= Myotherapy =

Massage and muscle therapy techniques

Myotherapy is a form of muscle therapy which focuses on the assessment, treatment and rehabilitation of musculoskeletal pain and associated pathologies. The term myotherapy was coined by Bonnie Prudden to describe a specific type of trigger point therapy which she developed in the 1970s based on the earlier work of Travell and Simons who researched the cause and treatment of pain arising from myofascial trigger points. While based on rational principles, there is little scientific research regarding the efficacy of this therapy, so it remains controversial within the medical and academic disciplines.

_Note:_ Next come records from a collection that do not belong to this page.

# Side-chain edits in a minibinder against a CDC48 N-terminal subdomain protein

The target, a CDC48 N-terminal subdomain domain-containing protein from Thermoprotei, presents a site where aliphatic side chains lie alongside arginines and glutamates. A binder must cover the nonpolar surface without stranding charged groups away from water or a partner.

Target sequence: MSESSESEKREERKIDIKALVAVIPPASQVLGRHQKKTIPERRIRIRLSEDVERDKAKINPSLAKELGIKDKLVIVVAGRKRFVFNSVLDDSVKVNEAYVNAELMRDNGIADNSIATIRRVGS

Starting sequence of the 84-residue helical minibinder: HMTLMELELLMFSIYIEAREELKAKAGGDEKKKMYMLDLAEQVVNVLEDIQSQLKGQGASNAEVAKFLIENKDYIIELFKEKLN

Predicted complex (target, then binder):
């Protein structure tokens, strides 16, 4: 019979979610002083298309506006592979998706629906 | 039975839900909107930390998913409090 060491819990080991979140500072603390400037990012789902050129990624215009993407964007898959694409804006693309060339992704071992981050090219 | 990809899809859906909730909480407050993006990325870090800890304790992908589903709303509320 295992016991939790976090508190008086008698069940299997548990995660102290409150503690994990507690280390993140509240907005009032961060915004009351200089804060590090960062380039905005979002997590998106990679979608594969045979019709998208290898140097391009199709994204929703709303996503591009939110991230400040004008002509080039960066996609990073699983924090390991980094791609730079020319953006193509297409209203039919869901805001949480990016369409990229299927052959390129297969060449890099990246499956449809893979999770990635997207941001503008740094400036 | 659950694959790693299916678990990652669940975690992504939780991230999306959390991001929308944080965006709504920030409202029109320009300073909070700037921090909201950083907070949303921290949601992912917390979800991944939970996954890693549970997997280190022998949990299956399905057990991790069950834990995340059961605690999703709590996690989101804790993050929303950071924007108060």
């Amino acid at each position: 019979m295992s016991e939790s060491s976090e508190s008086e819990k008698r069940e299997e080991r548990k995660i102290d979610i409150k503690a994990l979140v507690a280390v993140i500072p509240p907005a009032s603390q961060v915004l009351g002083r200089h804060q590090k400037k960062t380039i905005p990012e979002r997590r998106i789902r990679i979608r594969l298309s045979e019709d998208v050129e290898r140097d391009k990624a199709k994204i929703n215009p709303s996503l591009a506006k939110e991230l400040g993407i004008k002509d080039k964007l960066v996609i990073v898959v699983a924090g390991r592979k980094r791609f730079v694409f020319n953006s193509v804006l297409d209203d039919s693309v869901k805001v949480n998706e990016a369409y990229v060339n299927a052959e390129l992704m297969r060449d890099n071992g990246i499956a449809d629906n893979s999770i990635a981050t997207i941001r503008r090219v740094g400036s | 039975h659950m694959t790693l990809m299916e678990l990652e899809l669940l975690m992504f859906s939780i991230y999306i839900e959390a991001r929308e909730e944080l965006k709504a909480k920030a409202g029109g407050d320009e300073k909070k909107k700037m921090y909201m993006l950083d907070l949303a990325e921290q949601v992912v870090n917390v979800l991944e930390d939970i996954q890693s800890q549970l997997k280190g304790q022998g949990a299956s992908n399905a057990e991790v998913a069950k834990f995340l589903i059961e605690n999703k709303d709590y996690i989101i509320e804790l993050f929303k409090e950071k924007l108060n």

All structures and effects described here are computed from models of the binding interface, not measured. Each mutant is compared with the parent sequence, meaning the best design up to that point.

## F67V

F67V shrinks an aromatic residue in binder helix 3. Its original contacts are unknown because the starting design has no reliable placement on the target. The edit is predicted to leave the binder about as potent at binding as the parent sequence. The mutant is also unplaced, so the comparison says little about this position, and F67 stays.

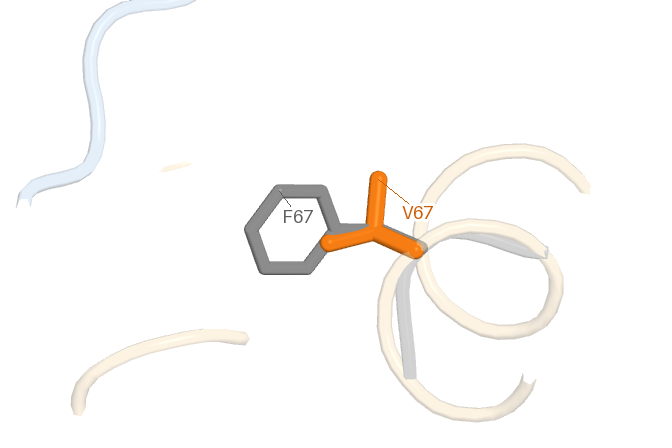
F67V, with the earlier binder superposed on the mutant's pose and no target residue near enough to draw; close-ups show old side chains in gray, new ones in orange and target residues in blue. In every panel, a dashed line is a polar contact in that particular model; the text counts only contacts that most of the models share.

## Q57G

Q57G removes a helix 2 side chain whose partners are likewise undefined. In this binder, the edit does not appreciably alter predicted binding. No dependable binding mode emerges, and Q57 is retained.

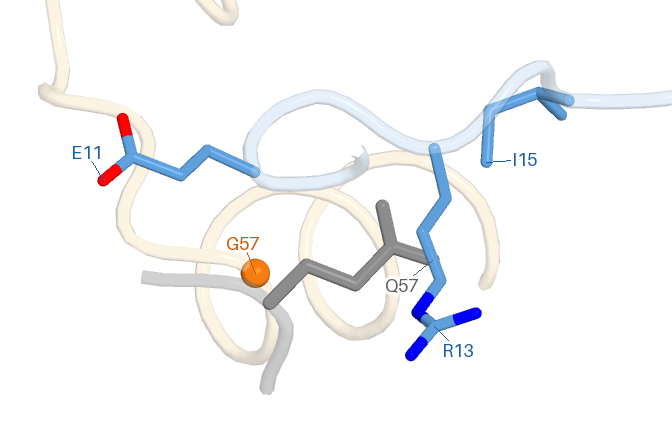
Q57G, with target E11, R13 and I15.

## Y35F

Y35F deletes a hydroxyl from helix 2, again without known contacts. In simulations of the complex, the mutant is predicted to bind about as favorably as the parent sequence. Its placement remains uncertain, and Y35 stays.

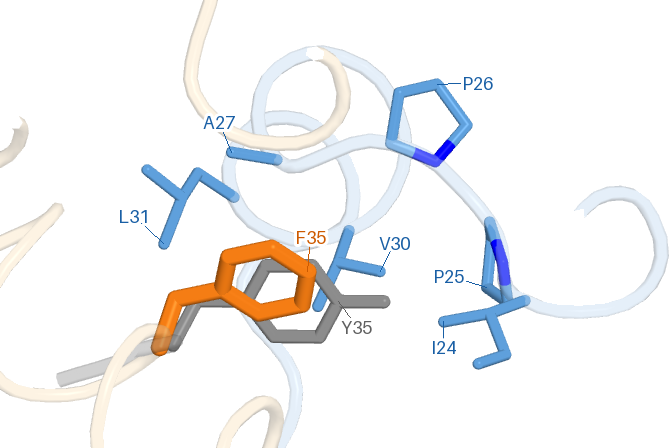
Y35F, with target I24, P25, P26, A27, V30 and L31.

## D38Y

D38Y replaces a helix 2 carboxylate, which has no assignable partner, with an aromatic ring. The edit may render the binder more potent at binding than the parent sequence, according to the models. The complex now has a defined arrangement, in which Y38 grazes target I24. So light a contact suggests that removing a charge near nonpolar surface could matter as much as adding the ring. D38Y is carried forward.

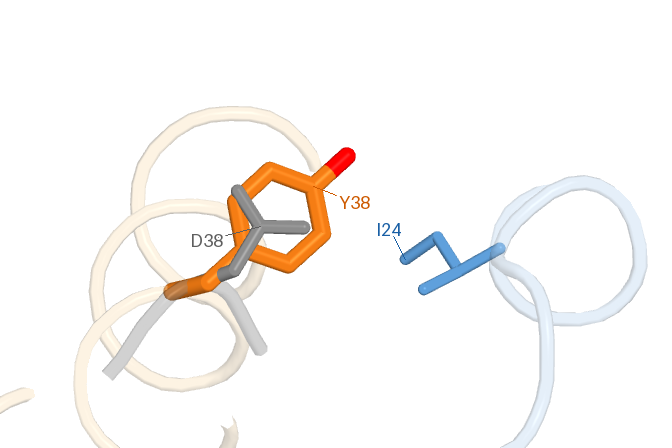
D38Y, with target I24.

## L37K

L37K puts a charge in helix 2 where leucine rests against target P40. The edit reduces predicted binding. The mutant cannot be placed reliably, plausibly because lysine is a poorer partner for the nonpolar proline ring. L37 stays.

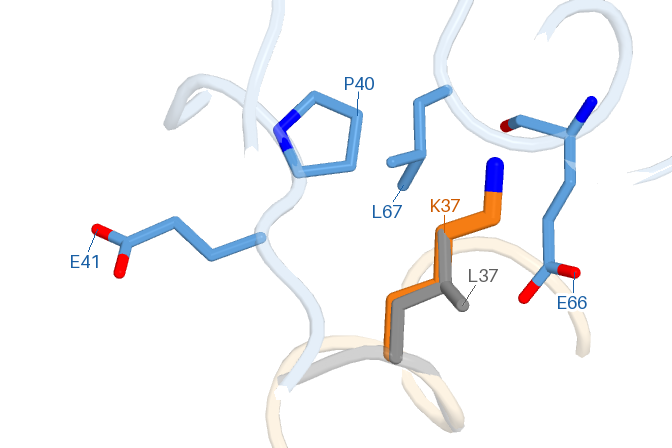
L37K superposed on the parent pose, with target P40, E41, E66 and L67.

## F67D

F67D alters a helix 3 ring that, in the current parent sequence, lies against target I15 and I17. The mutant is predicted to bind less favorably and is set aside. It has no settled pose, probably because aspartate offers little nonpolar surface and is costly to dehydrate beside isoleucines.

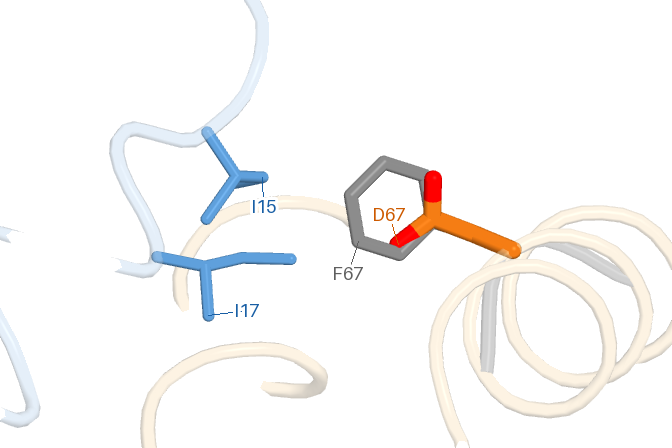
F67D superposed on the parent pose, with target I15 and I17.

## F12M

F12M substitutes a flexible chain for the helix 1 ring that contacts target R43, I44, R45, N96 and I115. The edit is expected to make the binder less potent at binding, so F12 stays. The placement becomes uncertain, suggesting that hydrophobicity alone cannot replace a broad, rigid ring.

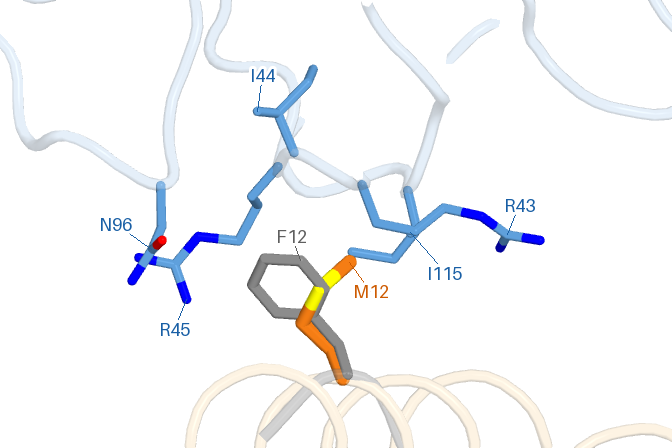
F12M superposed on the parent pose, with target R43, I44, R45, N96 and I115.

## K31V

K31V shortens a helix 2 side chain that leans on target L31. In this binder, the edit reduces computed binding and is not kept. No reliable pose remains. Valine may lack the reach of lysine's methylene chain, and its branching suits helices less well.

Over the ensuing 40 years, myotherapy has evolved to become an allied health discipline which is practised in many countries across the world including the UK, Australia, USA, Canada, Malaysia, and Thailand.

== Effectiveness ==
In 2015 the Australian Government's Department of Health published the results of a review of alternative therapies that sought to determine if any were suitable for being covered by health insurance; "Massage therapy or myotherapy" was one of 17 therapies evaluated for which no clear evidence of effectiveness was found. The report found that the overall quality of the trial was poor, although highlighted that there was moderate quality evidence of success with certain patients. The report concluded that "the effectiveness of massage therapy within this population remains uncertain. No studies were identified that assessed the effect of myotherapy in people with a clinical condition, and the effectiveness of this therapy is therefore unknown."